Thursday, September 17, 2009

Rasmussen Polls NC

Rasmussen polled North Carolina Tuesday night and found results that in some ways are very similar to our picture of the state and in others are very different.

The similarities:

-They find Obama's approval at 47/52. We recently measured it at 45/51.

-They find voters in the state opposed to Obama on health care, 53/44. That's relatively similar to the 54/40 spread we recently found.

-They found Richard Burr with a ten point lead over Elaine Marshall and a 16 point over Kenneth Lewis. Last week we found margins of 11 and 16 points respectively in those match ups.

The differences:

-They find North Carolinians a whole lot more happy with their elected officials than we do, with 58% viewing Richard Burr favorably and 40% with a positive opinion of Bev Perdue.
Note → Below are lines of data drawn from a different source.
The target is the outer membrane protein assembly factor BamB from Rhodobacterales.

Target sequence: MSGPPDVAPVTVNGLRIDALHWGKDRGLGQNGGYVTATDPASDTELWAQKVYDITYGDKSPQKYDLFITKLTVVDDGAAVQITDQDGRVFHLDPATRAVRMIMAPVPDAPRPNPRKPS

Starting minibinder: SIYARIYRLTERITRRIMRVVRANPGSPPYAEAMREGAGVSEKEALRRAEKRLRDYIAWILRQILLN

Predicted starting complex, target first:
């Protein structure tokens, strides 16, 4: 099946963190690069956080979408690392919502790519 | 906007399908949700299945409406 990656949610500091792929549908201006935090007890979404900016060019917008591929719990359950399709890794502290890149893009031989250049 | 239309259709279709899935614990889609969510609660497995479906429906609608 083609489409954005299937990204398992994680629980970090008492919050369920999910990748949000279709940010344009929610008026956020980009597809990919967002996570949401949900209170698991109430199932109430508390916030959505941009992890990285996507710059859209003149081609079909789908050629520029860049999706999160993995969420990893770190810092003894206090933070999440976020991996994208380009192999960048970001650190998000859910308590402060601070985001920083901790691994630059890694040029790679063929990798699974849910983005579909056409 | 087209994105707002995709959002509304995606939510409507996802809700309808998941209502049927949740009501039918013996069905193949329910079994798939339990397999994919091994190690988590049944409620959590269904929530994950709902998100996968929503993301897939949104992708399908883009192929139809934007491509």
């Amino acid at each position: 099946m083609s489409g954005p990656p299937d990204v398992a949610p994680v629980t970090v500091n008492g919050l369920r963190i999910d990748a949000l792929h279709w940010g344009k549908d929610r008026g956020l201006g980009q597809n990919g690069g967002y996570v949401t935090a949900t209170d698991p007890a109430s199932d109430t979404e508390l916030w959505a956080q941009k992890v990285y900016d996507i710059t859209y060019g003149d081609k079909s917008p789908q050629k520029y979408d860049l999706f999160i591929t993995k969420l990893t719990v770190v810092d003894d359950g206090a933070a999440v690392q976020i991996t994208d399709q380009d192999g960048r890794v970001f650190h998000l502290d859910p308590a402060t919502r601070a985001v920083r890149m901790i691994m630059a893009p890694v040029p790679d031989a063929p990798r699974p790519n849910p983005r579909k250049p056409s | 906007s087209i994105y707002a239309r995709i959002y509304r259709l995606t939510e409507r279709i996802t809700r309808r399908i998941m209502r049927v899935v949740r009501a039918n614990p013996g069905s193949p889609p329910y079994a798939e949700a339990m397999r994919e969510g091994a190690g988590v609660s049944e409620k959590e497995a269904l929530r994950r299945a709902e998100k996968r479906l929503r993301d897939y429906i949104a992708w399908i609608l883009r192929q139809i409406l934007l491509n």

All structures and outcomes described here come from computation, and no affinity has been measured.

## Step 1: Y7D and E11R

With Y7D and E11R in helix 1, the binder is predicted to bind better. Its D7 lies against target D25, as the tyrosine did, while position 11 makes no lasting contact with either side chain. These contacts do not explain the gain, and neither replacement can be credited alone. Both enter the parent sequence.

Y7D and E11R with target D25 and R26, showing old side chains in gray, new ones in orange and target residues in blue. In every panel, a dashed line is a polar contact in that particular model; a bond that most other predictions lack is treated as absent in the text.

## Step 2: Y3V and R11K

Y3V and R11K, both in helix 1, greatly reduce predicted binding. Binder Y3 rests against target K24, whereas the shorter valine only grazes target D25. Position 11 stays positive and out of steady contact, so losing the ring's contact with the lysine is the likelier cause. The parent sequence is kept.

We recently found their approval numbers at 38% and 26%. I think Civitas and Insider Advantage are the only other companies to poll on this in the last six months and they have found numbers considerably more similar to ours than these Rasmussen ones.

-The one thing I find truly impossible to believe in the poll is that 66% of voters have an opinion one way or the other about Kenneth Lewis. The one time we polled on his favorability we included his party identification and 64% of voters still had no opinion of him. If we hadn't included that I'm sure it would have been up in the 80s.
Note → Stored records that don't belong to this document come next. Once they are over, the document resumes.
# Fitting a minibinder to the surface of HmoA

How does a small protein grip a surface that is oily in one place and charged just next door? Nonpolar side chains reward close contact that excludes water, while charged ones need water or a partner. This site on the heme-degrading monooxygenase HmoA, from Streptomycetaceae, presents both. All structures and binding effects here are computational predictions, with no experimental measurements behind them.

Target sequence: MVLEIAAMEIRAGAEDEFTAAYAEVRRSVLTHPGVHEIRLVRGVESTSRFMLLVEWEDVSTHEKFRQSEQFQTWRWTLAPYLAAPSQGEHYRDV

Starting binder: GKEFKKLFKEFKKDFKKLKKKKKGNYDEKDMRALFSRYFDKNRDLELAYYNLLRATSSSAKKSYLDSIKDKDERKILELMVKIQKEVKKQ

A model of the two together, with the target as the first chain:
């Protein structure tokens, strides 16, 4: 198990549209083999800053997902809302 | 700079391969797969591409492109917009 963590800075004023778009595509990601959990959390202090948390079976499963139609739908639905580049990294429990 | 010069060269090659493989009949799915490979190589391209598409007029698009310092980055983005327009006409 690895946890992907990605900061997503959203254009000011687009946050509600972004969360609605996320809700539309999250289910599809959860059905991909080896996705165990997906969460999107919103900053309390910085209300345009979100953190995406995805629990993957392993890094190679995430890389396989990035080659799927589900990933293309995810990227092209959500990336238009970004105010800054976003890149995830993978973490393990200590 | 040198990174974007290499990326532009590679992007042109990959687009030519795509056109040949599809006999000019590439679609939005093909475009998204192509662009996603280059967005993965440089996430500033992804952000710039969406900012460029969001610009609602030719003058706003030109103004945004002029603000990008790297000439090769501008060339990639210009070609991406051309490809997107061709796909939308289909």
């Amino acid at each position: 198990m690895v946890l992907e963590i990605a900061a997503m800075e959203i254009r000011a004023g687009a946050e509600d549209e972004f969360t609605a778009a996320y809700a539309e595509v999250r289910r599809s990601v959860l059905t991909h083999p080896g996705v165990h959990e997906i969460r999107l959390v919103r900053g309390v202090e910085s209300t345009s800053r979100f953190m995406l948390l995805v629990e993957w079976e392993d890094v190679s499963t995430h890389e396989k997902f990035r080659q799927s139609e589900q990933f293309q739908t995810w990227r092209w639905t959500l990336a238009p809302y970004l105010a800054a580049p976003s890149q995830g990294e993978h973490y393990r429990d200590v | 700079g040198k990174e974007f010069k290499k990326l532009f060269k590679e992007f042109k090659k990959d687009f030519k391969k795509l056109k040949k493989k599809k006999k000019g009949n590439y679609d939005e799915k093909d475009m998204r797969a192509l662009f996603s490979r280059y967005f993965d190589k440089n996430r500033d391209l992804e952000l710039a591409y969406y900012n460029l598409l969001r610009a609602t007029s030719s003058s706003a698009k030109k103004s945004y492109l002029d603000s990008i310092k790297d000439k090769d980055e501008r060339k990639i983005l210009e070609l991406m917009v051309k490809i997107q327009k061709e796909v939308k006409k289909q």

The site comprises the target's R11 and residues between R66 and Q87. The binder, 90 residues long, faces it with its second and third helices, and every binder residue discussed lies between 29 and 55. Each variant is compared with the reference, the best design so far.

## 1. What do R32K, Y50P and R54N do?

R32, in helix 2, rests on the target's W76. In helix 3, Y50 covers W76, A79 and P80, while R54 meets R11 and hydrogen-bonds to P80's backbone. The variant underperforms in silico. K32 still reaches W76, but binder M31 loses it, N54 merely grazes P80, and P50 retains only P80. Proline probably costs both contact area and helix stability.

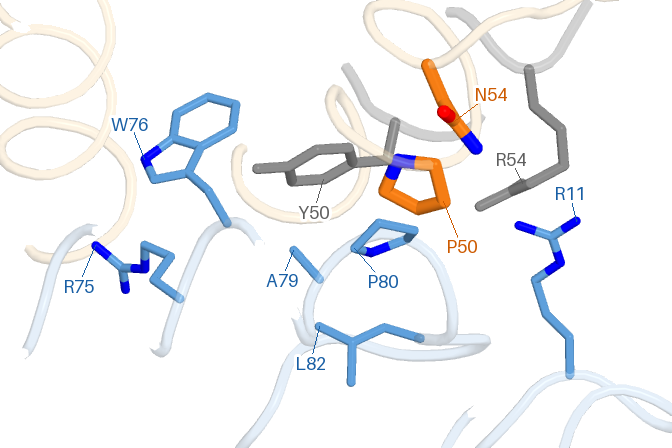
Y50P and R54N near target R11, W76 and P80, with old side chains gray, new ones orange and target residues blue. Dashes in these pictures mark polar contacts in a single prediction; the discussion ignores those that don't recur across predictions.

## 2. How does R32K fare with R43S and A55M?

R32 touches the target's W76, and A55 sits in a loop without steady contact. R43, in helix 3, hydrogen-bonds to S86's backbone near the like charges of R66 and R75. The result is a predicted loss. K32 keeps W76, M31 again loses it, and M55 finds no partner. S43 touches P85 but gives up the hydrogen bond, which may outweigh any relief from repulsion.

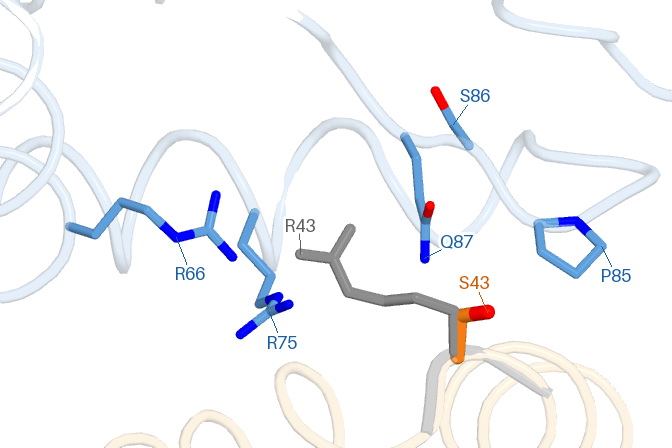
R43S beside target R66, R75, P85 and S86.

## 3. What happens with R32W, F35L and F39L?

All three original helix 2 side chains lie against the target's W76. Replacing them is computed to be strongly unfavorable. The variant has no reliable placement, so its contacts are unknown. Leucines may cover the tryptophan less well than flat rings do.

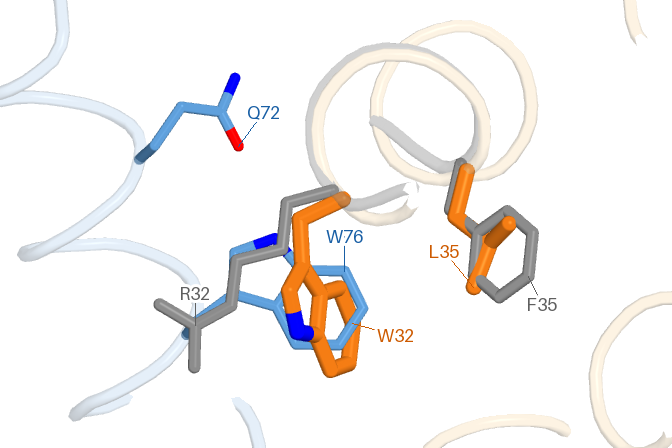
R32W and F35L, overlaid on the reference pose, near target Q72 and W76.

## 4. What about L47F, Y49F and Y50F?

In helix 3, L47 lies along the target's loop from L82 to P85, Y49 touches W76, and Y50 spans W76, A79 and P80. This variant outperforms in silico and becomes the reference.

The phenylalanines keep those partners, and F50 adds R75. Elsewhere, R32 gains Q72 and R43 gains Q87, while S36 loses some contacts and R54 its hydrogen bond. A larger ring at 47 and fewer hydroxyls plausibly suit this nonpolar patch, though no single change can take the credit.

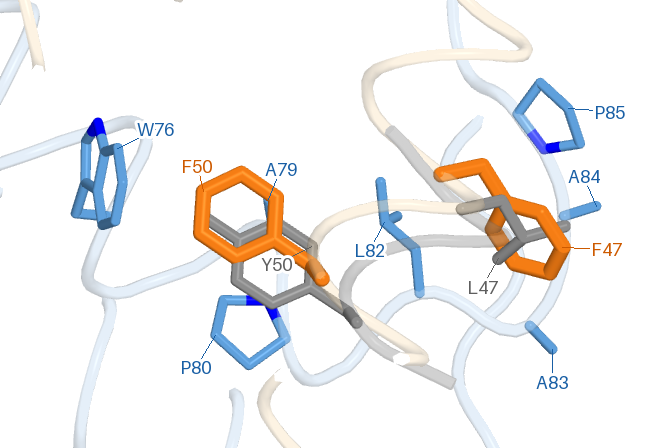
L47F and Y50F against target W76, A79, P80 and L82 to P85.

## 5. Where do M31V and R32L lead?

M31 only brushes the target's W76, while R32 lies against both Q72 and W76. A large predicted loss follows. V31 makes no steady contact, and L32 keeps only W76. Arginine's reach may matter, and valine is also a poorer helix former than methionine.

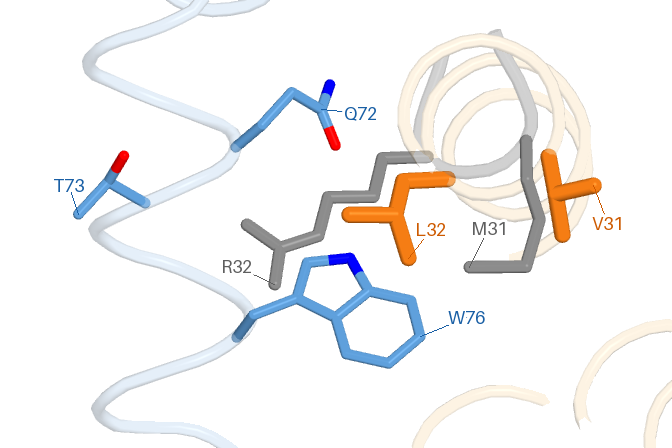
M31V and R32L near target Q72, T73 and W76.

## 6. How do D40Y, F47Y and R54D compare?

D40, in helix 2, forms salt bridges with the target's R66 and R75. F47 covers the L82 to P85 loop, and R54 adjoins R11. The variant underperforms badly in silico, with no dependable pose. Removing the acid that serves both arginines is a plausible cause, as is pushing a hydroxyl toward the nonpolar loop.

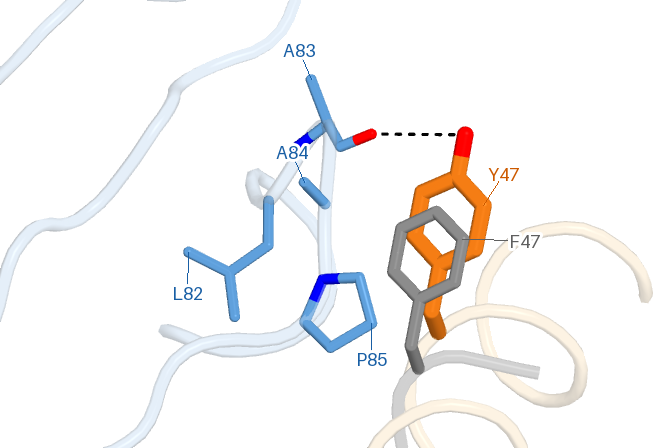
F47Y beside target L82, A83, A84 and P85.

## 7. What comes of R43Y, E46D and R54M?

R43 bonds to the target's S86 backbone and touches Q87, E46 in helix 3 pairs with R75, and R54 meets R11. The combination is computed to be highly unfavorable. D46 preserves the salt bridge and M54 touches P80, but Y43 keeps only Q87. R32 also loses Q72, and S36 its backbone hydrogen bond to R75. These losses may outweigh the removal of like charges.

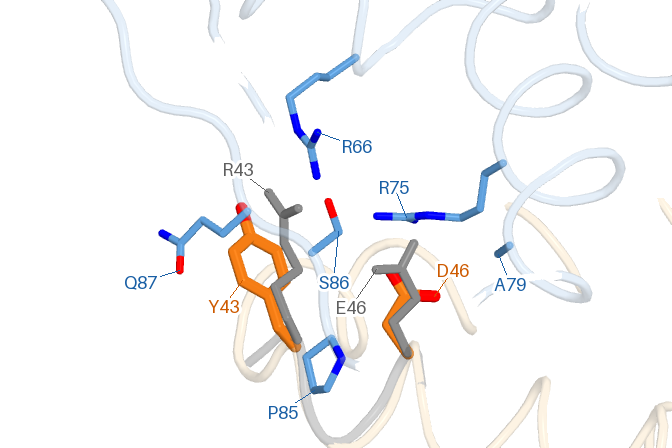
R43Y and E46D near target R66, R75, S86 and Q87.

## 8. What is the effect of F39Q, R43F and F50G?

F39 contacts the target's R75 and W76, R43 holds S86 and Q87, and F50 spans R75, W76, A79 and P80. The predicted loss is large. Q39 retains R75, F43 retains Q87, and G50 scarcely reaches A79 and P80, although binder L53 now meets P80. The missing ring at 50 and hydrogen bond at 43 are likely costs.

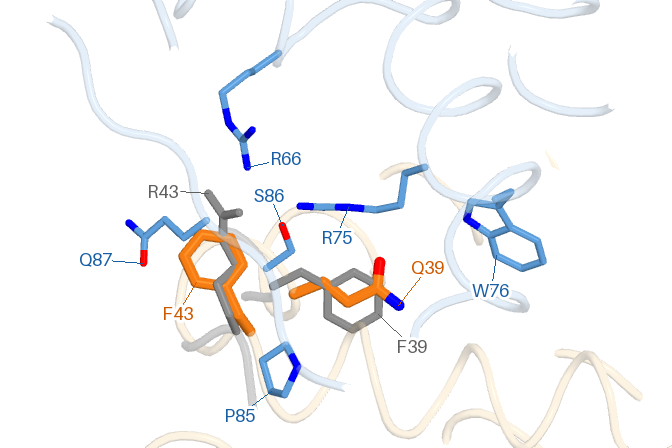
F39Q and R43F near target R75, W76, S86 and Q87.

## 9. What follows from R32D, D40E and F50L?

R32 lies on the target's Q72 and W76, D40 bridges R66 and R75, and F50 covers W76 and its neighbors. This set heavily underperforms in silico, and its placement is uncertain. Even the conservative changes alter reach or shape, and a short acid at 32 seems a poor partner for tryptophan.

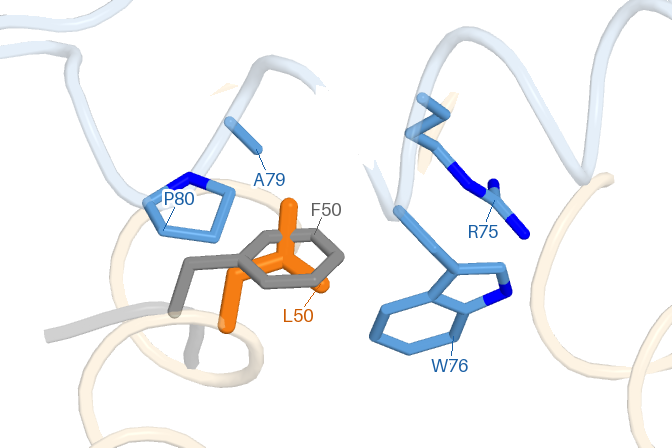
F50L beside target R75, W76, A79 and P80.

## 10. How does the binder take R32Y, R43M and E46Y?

It's always good to see a wider variety of polling in North Carolina.

2 comments:

Will Matthews said...

Just the Ockham's razor explanation here, but from the looks of it, you guys state that there is a "Not Sure" option in each approve/disapprove question, whereas Rasmussen does not (per the link).

Given that this is IVR, I'm not sure how people know what to press for "Not Sure". In any case, they do not seem to emphasize it being an option, which likely pushes respondents toward stating an opinion.

On a side note, do most IVR polls vary gender of questioner? Could this play a role in desire to respond definitively? You do all of the recording for PPP, correct? Methodologically, do you think random variation in questioner demographic would add truth or noise? It seems to me that one questioner for all respondents likely causes some kind of bias but that it increases the precision of the measurement. Varying questioner demographics might increase accuracy but at the cost of repeatability.

Will Matthews said...

Forgot to specify the explanation of why the Obama numbers would still be similar...

The effect of pushing people toward an opinion whether or not they have one is more visible among less known candidates. This theory then explains why Rasmussen matches your numbers on Obama and the divergence grows progressively larger as you move to less known candidates.